Cedars Park is a historic public park located in Cheshunt, Hertfordshire, England. It was originally the site of Theobalds Palace, King James I's favourite residence. The park has received a Green Flag Award every year since 2009, rewarding it for promoting high standards of management for green spaces.

==History==

Cedars Park is the historic site of the 16th-century Royal Palace of Theobalds, which existed as a smaller estate in the 14th century, and possibly earlier.

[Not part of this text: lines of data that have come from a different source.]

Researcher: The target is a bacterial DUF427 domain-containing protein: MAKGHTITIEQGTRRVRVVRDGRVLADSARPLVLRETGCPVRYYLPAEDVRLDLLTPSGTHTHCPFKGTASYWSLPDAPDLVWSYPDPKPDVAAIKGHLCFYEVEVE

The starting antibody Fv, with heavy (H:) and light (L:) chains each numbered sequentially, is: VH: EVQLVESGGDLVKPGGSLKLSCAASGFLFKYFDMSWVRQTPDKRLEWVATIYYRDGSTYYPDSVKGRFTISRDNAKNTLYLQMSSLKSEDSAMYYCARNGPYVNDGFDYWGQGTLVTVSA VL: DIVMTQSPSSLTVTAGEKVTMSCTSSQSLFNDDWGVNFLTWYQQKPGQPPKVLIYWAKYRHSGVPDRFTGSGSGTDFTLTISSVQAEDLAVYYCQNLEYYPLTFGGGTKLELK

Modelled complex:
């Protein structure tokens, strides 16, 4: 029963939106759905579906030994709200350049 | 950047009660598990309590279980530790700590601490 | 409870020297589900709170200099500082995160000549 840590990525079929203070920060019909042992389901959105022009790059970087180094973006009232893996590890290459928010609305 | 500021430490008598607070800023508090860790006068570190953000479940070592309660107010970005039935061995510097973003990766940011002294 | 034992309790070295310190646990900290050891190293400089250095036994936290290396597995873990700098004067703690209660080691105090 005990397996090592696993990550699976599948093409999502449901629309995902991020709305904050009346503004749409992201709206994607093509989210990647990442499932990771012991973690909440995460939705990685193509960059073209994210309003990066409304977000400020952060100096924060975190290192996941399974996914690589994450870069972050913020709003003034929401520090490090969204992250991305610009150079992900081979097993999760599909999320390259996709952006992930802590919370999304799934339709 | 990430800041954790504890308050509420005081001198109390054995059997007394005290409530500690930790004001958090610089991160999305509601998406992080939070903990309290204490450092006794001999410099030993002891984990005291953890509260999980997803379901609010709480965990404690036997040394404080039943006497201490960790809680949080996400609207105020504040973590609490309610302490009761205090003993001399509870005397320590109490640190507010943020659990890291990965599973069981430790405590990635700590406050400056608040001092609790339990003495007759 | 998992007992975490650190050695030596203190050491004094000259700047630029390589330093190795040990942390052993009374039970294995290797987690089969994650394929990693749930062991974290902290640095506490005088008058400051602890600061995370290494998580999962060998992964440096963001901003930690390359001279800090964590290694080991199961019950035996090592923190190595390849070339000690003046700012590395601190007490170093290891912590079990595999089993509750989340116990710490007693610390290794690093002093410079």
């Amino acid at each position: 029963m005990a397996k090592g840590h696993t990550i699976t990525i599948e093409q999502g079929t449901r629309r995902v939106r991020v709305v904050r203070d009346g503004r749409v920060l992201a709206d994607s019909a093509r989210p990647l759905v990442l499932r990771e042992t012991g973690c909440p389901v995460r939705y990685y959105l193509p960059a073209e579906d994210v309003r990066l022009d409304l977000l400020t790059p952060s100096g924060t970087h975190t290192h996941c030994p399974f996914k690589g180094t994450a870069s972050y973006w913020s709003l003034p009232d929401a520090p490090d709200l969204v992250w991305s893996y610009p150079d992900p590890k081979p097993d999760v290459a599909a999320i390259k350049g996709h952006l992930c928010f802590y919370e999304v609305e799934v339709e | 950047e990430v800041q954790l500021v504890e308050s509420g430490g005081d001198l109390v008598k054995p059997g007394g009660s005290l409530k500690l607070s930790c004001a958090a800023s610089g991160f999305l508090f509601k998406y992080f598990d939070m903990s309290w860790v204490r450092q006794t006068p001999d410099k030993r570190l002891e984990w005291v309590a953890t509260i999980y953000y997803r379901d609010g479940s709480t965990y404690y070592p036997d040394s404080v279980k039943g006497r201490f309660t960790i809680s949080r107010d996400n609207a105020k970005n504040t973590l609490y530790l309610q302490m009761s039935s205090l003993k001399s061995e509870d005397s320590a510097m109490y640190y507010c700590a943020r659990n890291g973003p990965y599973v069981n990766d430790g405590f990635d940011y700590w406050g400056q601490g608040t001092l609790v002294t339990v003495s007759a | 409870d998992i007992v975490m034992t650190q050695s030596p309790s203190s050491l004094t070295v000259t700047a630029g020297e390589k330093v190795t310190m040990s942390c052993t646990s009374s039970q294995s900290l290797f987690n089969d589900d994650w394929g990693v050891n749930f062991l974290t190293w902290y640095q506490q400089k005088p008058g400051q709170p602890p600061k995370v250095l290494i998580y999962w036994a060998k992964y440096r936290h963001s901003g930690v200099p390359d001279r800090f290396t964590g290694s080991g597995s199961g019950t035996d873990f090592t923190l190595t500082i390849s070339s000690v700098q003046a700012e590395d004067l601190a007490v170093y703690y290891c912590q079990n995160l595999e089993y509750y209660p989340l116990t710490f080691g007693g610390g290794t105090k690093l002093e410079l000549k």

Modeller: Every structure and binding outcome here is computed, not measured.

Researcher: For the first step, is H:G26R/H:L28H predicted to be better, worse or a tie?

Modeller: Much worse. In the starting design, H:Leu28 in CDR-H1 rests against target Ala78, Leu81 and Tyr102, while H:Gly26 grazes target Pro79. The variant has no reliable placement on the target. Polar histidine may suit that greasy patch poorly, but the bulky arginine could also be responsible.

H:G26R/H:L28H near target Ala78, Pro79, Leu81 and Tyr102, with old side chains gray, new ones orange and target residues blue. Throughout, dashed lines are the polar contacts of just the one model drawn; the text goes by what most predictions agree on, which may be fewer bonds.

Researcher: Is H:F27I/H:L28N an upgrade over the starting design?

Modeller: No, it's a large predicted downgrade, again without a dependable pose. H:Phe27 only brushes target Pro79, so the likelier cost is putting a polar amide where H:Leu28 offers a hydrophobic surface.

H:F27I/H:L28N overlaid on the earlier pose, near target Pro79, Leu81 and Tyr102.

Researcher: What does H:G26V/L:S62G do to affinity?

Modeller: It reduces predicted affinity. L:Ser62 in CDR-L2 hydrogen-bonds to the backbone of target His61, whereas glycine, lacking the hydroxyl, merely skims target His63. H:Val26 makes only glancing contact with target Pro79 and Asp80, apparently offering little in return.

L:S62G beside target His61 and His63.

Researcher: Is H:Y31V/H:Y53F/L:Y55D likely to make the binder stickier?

Sir William Cecil acquired Theobalds in 1563, and Queen Elizabeth I visited over 15 times between 1564 and 1598. Robert Cecil inherited the Palace and accommodated King James I and his associates on several occasions, including Christian IV of Denmark. In May 1607, the King exchanged Hatfield House for Theobalds. The estate was extended into a grand Royal Palace with a 2500-acre deer park. James I died here in 1625. Charles I rarely used Theobalds Palace and granted the estate to various nobles as an acknowledgement of their services.

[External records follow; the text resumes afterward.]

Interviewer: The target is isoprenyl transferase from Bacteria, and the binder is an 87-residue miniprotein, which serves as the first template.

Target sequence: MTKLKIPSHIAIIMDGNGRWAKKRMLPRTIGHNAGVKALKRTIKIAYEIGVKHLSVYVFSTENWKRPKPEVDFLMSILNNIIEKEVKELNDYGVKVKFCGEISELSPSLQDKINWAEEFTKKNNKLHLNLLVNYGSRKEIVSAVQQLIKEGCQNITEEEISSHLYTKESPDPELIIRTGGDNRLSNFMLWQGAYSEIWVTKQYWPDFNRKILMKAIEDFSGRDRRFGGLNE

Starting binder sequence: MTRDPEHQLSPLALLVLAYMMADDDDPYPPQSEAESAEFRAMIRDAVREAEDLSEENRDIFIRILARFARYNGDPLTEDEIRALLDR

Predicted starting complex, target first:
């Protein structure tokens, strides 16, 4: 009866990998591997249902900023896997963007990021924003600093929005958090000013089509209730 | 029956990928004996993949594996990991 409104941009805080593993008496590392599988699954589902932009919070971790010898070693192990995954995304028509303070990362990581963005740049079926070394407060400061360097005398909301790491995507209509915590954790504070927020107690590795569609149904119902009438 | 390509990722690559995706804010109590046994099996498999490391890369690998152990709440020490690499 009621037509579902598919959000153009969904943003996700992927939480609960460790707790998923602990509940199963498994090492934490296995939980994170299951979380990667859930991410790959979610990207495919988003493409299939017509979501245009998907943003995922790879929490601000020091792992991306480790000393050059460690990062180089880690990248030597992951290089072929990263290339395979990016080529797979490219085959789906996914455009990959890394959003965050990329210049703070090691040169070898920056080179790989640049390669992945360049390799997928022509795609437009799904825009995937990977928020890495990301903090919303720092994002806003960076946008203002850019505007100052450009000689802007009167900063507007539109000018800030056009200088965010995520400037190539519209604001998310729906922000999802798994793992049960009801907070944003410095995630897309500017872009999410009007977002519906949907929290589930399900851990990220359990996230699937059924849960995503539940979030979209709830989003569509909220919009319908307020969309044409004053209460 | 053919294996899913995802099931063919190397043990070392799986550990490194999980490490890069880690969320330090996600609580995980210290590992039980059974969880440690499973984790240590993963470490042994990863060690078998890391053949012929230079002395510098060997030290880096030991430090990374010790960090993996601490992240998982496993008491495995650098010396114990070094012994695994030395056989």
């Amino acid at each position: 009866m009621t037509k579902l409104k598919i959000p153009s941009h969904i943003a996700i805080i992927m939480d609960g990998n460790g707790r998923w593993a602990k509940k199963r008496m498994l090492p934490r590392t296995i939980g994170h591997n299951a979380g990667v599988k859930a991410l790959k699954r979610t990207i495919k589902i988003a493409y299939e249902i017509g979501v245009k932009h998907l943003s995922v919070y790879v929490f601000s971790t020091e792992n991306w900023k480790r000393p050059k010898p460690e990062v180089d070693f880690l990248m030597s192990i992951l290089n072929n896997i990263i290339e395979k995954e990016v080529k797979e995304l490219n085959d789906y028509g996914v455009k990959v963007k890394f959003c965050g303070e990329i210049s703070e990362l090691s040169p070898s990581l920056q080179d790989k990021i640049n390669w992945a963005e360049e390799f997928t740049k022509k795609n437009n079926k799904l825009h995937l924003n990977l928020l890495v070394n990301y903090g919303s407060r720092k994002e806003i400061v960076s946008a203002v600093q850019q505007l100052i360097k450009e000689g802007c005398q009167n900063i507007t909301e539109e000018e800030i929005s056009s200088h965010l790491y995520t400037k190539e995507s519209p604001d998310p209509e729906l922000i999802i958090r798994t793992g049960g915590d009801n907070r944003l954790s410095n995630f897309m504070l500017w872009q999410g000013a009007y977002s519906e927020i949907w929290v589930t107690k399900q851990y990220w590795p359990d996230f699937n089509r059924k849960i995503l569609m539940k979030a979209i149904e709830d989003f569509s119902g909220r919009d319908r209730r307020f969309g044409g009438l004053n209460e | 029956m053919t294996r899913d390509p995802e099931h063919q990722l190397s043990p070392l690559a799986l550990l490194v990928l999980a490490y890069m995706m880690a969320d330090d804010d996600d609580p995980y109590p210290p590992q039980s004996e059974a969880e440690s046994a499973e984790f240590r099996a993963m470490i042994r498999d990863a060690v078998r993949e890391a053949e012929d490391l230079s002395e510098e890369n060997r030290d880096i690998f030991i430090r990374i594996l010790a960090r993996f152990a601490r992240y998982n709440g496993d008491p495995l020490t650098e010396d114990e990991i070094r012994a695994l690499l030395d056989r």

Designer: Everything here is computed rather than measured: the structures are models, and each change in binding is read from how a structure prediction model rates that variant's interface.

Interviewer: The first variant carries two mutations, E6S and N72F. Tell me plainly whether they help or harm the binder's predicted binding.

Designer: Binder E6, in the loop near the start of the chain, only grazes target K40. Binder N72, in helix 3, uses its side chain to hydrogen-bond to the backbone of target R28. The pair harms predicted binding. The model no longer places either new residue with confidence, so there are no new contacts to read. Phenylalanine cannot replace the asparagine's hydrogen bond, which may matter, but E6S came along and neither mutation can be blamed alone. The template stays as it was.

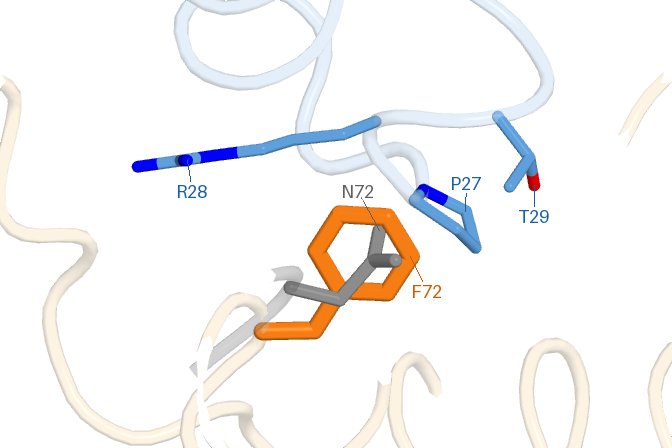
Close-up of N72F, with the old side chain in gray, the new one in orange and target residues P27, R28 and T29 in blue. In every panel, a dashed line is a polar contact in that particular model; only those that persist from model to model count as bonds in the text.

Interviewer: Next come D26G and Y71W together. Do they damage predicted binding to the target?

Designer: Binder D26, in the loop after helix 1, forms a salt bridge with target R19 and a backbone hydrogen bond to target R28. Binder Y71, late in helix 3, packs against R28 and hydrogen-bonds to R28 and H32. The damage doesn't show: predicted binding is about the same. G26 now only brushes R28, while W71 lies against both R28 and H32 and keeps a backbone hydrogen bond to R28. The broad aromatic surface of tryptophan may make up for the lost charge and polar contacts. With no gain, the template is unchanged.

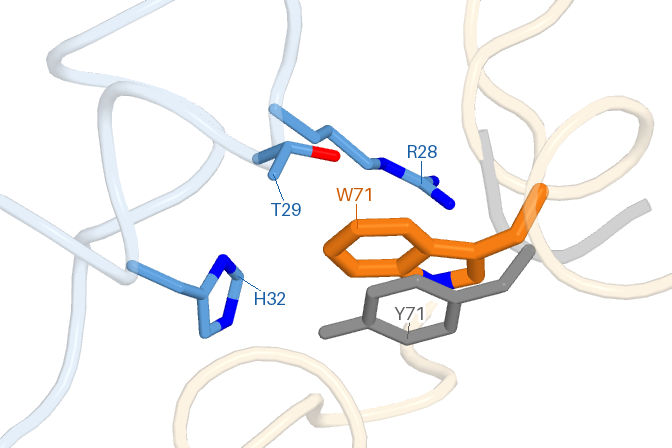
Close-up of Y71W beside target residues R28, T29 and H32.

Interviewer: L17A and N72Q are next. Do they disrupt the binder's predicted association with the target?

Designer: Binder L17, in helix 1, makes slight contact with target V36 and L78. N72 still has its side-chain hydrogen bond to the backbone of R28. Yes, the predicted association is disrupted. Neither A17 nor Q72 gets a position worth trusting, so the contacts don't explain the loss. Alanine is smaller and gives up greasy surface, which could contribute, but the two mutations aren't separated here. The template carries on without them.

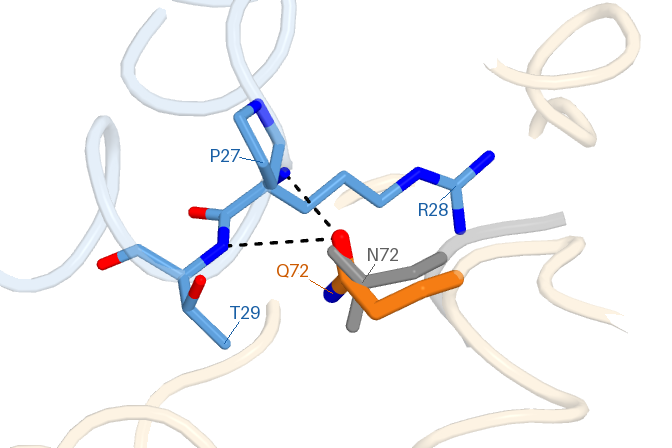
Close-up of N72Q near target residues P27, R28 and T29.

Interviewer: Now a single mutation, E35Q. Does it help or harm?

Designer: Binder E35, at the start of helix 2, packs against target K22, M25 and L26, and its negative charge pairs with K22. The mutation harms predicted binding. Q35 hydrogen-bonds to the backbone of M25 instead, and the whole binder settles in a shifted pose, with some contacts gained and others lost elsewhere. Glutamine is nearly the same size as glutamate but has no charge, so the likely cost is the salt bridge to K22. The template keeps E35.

The buildings were demolished to support the troops during the Civil War and the estate was eventually sold to the Prescott family in the late 18th century, when new houses were constructed, including The Cedars. In 1820, Theobalds was rented to Sir Henry Meux, who stayed at The Cedars. Admiral of the Fleet Sir Hedworth Meux inherited The Cedars from Valerie, Lady Meux. The grounds were donated to the public in 1919 and opened in 1921.

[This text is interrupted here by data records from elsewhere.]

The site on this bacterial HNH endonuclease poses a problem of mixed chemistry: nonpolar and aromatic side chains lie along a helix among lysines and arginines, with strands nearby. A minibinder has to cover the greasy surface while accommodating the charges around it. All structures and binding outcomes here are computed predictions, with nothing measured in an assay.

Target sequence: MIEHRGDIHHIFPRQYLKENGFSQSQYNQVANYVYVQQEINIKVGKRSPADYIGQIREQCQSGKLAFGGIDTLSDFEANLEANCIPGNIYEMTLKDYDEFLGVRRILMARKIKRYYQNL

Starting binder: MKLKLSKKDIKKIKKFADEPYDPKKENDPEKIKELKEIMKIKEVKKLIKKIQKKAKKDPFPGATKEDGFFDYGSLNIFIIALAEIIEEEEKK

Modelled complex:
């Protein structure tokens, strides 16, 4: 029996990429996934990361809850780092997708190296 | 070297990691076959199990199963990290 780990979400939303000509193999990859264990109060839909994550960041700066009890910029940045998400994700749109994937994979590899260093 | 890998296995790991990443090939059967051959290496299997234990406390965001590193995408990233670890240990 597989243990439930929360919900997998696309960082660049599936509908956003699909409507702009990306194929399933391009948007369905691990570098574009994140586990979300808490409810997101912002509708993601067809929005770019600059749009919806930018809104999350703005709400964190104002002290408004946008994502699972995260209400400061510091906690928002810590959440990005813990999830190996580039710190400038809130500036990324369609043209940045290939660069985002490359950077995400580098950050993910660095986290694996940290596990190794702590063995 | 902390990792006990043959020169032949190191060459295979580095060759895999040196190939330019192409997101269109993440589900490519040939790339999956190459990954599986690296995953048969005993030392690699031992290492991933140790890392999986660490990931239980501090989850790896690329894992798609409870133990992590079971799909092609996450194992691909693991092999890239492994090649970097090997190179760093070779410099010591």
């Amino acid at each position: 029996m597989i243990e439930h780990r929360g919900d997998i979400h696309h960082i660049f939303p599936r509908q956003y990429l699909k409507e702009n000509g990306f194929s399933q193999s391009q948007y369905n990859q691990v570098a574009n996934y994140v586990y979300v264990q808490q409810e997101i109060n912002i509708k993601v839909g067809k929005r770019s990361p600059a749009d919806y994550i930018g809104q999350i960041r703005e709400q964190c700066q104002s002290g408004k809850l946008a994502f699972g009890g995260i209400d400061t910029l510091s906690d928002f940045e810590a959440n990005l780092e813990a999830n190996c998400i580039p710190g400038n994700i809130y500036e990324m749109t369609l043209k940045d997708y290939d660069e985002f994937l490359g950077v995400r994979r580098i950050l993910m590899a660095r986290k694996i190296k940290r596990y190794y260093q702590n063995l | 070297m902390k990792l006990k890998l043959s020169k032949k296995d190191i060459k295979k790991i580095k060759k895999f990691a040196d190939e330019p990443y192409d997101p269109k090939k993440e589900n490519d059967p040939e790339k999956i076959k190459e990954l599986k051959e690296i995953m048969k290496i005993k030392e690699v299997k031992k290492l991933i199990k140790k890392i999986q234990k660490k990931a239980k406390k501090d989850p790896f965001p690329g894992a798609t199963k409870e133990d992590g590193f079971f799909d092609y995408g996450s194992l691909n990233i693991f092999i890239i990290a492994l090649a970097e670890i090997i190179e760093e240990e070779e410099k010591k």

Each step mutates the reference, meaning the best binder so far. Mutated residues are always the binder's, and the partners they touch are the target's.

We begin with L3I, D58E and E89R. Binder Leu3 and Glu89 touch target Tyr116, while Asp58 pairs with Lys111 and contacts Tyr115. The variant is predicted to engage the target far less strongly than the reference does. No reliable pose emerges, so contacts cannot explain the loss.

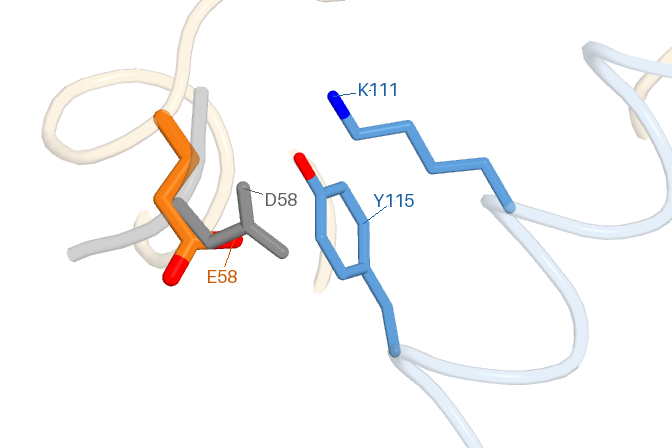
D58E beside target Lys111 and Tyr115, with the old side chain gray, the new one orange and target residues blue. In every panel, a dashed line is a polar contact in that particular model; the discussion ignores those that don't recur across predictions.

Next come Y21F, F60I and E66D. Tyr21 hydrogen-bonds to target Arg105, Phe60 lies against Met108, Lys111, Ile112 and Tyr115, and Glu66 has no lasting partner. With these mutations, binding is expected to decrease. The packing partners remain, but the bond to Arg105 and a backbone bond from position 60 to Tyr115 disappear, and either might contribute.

Cedars Park contains several scheduled monuments, as the site of a magnificent and influential Tudor house (now demolished) with extensive grounds, created by the leading architects, gardeners and craftsmen for Sir William Cecil, and becoming an occasional place for Elizabeth I to reside. Elements of the present park can be identified as probable parts of the original Elizabethan, Jacobean and Georgian gardens and outbuildings.

==Management==
Cedars Park is managed by Broxbourne Borough Council supported by the Friends of Cedars Park. In 2011, the Council received a £1.89 million grant from the Heritage Lottery Fund and Big Lottery Fund to protect and improve Cedars Park, and conserve & promote its heritage. The park was protected as a Queen Elizabeth II Field under Fields in Trust in 2012 to celebrate the Diamond Jubilee of Elizabeth II.

== Access ==
The park is located on Theobalds Lane with pedestrian and vehicle entrances and a free car park on site. Cedars Park is fully wheelchair accessible.